His seizures started around the same time we moved from Colorado to Pennsylvania. The geographic difference makes it seem as if it was a different family back in Colorado. Their son didn’t have any seizures. The family in Pennsylvania, their son has seizures that are still not under control. The Colorado family was hockey and balance bikes. The Pennsylvania family’s son struggles to find his balance at all some days. The Colorado family had an infinite number of possible futures. The Pennsylvania family is mostly trying to manage day by day.

Most of the pictures of the Colorado family are gone from the shelves. They were too hard to look at. We didn’t see our son in those pictures, we saw another child living another life. After a year, that other life stopped being our present and started to become our past. This is our life now.

After a year, though, we’re slowly making new memories and celebrating new victories with new pictures that are making their ways in to frames and on to the empty shelves. This is our life now, and we’re finding ways to live it. We’re getting more help for him and for ourselves. We’re starting to go out to dinner, both as a family and on dates. We’re finding friends. We’re playing teeball. We’re going swimming. We’re going roller skating. We’re exploring our new home and making the days that we have count.

epilepsy seizures normal life

For all the differences…for how unconnected and disjointed that the two families seem to be, they do have one thing in common. The Colorado family had a tough kid that wouldn’t quit and that, somehow, kept a heart full of love through really difficult times. He lived fearlessly.

The Pennsylvania family’s kid is the same way.

Really, Who Needs Sleep Anyway?

If you follow me on Twitter (@epilepsy_dad) or Facebook, you might have seen this update recently:

Last night was first night in months where we didn’t get up even once. No seizures that we heard. No nightmares. No insomnia from the meds.

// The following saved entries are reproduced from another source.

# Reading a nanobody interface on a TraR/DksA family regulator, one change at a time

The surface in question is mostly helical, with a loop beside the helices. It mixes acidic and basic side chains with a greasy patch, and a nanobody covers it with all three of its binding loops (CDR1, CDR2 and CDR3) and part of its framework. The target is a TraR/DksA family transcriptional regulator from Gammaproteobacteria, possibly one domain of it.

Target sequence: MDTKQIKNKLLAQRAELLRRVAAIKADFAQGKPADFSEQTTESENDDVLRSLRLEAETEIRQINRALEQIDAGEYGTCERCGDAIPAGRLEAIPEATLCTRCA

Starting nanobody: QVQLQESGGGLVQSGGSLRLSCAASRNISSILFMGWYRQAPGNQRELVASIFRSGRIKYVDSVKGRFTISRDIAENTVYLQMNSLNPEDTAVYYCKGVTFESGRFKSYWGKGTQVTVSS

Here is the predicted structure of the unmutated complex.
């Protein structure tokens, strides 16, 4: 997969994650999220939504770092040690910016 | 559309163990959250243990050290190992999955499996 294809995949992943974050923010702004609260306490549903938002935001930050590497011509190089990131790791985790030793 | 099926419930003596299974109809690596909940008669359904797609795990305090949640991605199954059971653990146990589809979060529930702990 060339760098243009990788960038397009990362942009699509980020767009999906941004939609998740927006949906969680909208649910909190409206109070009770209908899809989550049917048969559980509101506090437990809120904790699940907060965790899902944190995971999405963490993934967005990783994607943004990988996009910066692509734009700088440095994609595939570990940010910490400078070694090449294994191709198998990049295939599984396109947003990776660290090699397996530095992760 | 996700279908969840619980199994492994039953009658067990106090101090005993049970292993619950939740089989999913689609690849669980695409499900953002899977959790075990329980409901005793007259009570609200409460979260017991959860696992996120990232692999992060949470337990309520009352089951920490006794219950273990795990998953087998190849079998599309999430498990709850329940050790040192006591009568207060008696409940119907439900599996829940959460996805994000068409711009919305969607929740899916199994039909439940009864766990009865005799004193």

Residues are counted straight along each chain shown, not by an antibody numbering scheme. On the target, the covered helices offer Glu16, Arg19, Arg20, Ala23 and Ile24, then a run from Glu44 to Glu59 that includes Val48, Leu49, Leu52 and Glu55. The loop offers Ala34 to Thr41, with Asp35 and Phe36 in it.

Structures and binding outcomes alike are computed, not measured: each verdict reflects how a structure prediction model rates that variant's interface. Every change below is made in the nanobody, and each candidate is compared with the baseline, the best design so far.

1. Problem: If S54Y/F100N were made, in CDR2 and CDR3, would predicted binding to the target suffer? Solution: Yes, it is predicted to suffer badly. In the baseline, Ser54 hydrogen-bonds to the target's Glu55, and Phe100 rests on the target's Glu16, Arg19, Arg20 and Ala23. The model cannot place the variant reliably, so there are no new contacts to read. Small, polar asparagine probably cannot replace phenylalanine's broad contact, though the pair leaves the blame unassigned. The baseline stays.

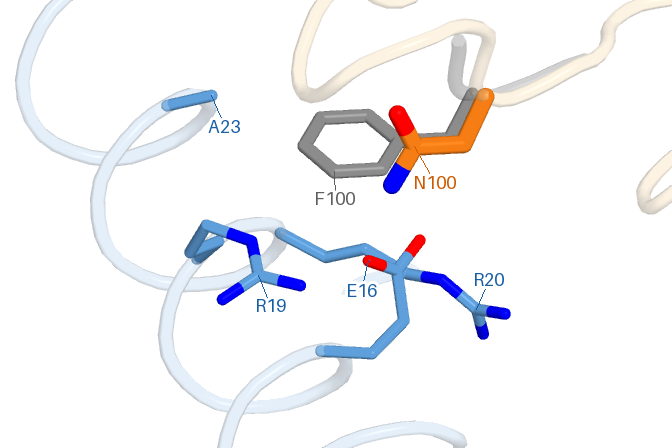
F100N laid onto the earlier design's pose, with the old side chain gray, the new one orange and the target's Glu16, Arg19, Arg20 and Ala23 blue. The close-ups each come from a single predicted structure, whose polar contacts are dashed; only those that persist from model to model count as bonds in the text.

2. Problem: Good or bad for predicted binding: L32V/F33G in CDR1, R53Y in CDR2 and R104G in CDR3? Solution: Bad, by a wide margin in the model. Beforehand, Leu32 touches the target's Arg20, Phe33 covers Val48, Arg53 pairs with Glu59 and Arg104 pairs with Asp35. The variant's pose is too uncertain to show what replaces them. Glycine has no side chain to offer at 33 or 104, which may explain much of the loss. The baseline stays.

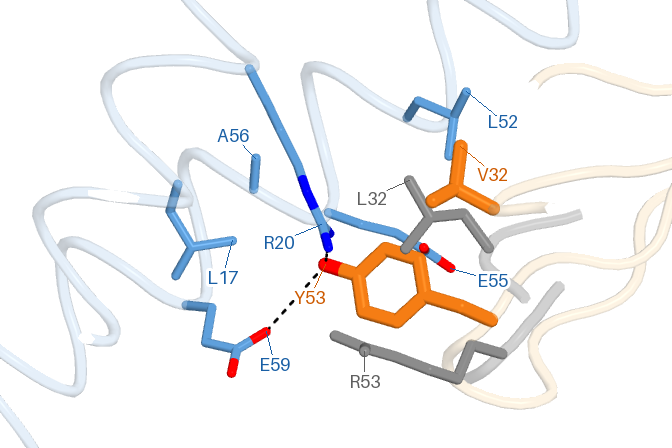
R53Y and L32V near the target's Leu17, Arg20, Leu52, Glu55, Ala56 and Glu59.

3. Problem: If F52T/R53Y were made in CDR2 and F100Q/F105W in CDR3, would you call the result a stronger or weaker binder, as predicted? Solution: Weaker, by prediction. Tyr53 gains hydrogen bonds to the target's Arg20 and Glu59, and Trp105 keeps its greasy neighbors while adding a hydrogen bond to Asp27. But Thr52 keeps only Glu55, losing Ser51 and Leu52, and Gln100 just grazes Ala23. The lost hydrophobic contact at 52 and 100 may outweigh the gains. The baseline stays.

The bags under my eyes, however, are a telling sign that the status update represented an anomaly. Most nights, my wife and I sleep just on the edge of consciousness. The doors between our room and our son’s room are open so that we can hear any sound that he makes. My phone is on my nightstand with the baby monitor app running so we can hear and see him while he sleeps. We’re on watchful guard listening for a seizure, or for him calling out or crying because of a bad dream, or because he just doesn’t want to be alone.

epilepsy sleep tired seizure

On any given night, we might get up between 3 and 10 times, which means we only get a few hours of consecutive sleep at a time. It’s been like this for months. Our informal system has been that whichever one of us that is less asleep will get up, allowing the other to let their guard down a little more and drift a little deeper into sleep. It might only be a few minutes or it might be an hour, but either way, my body welcomes the break and release from constant tension.

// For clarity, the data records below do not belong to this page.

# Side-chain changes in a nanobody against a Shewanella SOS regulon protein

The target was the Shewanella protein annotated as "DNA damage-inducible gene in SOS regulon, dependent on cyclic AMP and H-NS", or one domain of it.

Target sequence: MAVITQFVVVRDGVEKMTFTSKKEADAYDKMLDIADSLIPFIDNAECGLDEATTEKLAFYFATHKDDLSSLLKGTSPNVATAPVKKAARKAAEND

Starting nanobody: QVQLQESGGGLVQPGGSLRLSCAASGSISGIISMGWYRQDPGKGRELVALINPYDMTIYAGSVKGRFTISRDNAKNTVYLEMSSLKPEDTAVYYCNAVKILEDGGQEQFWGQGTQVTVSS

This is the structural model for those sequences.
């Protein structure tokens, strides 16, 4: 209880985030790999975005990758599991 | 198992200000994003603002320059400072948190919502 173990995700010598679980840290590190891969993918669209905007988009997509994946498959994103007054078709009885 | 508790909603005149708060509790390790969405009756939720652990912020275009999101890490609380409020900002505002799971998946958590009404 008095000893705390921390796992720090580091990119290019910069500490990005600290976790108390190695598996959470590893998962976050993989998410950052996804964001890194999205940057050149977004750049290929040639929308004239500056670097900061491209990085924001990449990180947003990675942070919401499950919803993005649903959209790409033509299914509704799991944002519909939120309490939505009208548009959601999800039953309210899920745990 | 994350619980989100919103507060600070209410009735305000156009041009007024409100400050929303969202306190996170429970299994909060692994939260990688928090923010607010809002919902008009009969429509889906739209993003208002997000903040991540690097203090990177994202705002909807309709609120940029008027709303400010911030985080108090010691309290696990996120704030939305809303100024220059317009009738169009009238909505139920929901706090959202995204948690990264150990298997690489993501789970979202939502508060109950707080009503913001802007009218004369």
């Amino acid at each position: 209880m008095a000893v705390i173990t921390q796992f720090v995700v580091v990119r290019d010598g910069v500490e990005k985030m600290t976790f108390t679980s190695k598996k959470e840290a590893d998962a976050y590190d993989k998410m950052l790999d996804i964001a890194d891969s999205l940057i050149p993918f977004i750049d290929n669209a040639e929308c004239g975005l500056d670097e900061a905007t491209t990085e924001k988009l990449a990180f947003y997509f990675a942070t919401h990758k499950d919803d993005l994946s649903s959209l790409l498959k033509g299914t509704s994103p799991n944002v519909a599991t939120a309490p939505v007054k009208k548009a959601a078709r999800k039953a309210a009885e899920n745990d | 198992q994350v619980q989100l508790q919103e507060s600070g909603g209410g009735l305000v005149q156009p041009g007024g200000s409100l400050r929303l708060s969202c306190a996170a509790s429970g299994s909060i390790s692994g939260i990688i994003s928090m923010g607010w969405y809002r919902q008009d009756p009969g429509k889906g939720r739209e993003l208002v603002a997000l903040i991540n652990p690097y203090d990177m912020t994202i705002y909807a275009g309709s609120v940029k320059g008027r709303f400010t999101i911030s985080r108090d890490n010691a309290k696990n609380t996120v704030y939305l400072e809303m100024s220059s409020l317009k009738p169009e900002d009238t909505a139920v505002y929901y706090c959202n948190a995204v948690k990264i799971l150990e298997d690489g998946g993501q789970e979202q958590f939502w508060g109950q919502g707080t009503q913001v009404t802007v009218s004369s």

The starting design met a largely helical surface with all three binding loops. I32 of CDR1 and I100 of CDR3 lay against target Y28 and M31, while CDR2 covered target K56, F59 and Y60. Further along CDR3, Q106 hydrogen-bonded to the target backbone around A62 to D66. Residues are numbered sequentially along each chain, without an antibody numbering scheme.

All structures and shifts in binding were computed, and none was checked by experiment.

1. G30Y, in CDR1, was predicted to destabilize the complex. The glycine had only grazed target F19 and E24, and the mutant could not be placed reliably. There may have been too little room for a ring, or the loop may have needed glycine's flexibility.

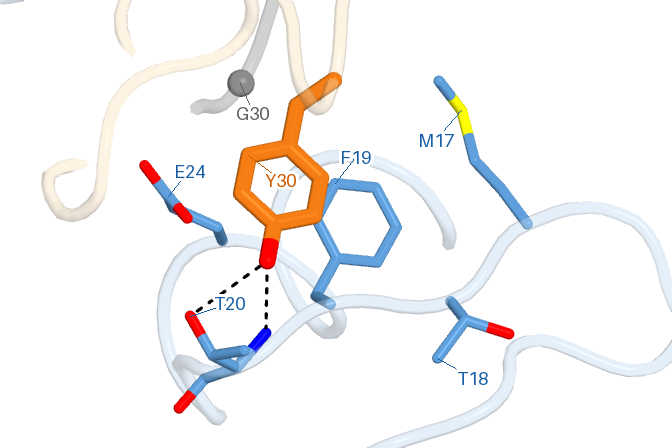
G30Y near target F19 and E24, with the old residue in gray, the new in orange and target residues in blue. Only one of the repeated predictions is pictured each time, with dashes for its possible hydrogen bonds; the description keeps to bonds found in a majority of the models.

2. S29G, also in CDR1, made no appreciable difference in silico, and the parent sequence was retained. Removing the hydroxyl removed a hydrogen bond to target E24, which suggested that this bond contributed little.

When you have a child with epilepsy, especially if their seizures aren’t fully under control, a good night’s sleep is a luxury. Seizures don’t stay in a nice convenient box or stick to a schedule. They happen when they want to happen and, for many people including my son, that can be at night and during the lighter stages of sleep. The kicker is that those times are also when the body and mind desperately want to rest and recuperate and, since the seizures equate to an unrestful sleep, he’s left more tired. When he is overly tired, he’s more likely to have seizures during the day, as well.

I feel like I want to end every post with some variation of “epilepsy is more than just seizures” because it’s the overall theme of our journey so far. Seizures are a part of epilepsy, but there is so much more. There is a lack of sleep. There is a being on constant alert. There is dealing with the stigma, and the uncertainty, and the lack of understanding. There is the inability to explain any of it, to him, to ourselves, and to the outside world. There’s so much to living with epilepsy that it would take too long to list out even a fraction of the ways that it impacts our lives. But right now, my son has gone to bed, and it’s time for me to get whatever bits of sleep that I can. I will hope for another night without one, but I will still listen for his call…a call that I will always and forever answer.